Provided data:
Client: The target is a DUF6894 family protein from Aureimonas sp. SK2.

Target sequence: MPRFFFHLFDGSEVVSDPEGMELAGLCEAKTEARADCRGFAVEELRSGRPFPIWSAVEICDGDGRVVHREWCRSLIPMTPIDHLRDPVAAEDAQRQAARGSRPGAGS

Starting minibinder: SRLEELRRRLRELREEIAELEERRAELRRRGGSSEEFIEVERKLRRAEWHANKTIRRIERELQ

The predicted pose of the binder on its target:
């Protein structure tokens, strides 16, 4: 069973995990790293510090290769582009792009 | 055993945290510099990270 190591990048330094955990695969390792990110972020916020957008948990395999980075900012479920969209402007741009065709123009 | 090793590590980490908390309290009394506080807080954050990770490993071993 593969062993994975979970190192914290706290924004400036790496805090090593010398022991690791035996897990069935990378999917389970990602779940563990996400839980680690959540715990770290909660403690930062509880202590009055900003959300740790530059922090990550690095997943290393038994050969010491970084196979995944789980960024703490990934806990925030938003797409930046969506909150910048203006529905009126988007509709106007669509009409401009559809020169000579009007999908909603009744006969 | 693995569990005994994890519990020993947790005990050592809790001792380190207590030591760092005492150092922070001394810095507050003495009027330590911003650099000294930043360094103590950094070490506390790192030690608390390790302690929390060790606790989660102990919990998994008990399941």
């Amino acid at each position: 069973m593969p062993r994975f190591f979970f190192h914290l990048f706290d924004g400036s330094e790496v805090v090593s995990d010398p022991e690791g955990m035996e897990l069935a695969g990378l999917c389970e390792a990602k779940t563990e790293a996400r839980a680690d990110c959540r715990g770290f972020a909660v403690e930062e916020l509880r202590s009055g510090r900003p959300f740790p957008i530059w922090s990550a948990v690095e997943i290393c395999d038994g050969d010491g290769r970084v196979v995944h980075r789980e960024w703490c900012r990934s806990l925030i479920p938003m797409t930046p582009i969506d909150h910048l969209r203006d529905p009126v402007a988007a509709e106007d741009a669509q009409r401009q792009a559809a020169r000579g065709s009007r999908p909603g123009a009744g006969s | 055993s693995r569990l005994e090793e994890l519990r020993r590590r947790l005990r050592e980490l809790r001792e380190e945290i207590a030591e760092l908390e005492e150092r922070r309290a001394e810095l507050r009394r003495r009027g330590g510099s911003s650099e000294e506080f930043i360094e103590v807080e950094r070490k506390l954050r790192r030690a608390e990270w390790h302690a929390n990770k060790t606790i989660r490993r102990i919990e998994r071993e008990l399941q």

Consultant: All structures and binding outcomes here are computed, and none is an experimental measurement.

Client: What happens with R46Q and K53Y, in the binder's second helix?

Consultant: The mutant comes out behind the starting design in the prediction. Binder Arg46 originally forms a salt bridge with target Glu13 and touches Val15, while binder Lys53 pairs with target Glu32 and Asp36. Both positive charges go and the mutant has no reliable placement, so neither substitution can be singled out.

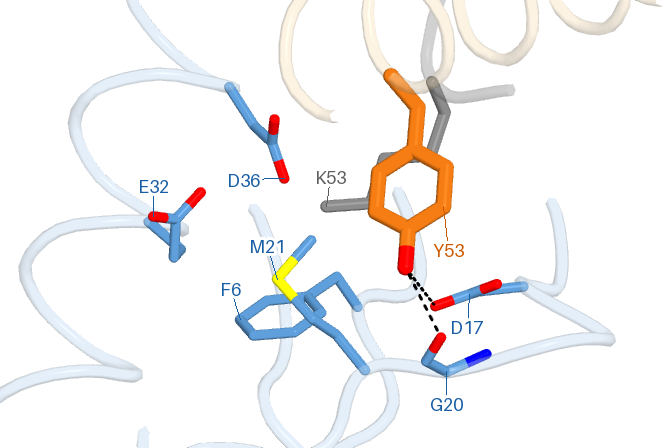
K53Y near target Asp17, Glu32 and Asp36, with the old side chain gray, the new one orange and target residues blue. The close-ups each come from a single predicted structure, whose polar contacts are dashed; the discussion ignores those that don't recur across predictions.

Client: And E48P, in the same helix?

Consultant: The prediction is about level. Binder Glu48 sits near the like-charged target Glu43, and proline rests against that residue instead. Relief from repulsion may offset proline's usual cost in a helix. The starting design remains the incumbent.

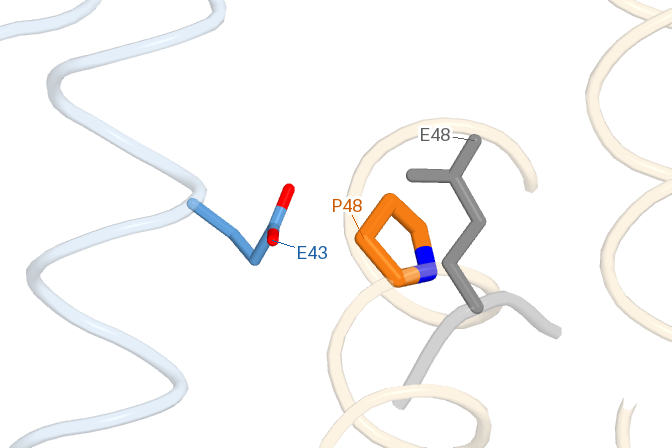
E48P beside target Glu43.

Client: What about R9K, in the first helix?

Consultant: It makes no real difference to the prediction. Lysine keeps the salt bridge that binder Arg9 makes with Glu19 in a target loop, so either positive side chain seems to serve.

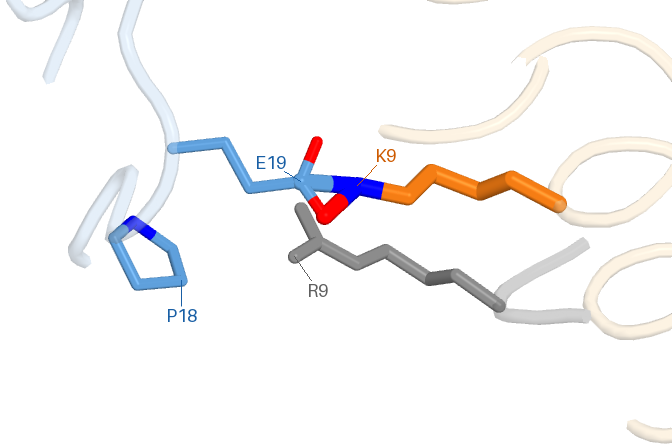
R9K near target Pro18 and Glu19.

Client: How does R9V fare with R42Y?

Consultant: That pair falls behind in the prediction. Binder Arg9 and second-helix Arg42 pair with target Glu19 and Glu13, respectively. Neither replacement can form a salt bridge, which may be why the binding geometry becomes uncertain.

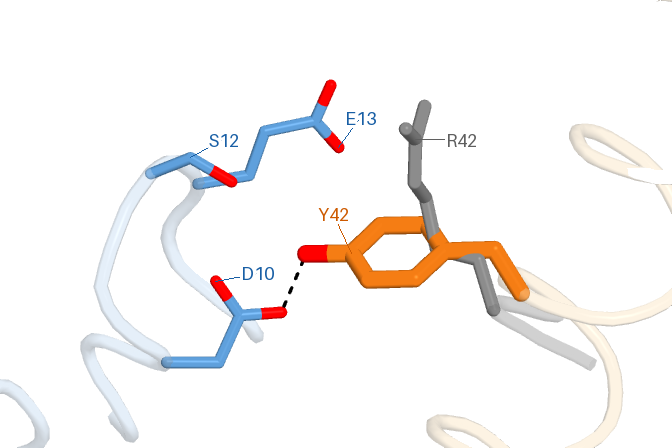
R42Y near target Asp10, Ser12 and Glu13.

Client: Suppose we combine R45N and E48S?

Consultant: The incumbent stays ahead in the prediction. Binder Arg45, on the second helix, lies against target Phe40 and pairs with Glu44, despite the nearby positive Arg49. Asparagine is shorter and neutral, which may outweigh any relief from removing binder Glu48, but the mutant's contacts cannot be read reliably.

Instructions for the task:
The answer is to be the lines from the line that contains "Consultant: That pair" through the last line of the material, retyped exactly, both included, with pictures left out, please.

Solution to this problem:
Consultant: That pair falls behind in the prediction. Binder Arg9 and second-helix Arg42 pair with target Glu19 and Glu13, respectively. Neither replacement can form a salt bridge, which may be why the binding geometry becomes uncertain.

R42Y near target Asp10, Ser12 and Glu13.

Client: Suppose we combine R45N and E48S?

Consultant: The incumbent stays ahead in the prediction. Binder Arg45, on the second helix, lies against target Phe40 and pairs with Glu44, despite the nearby positive Arg49. Asparagine is shorter and neutral, which may outweigh any relief from removing binder Glu48, but the mutant's contacts cannot be read reliably.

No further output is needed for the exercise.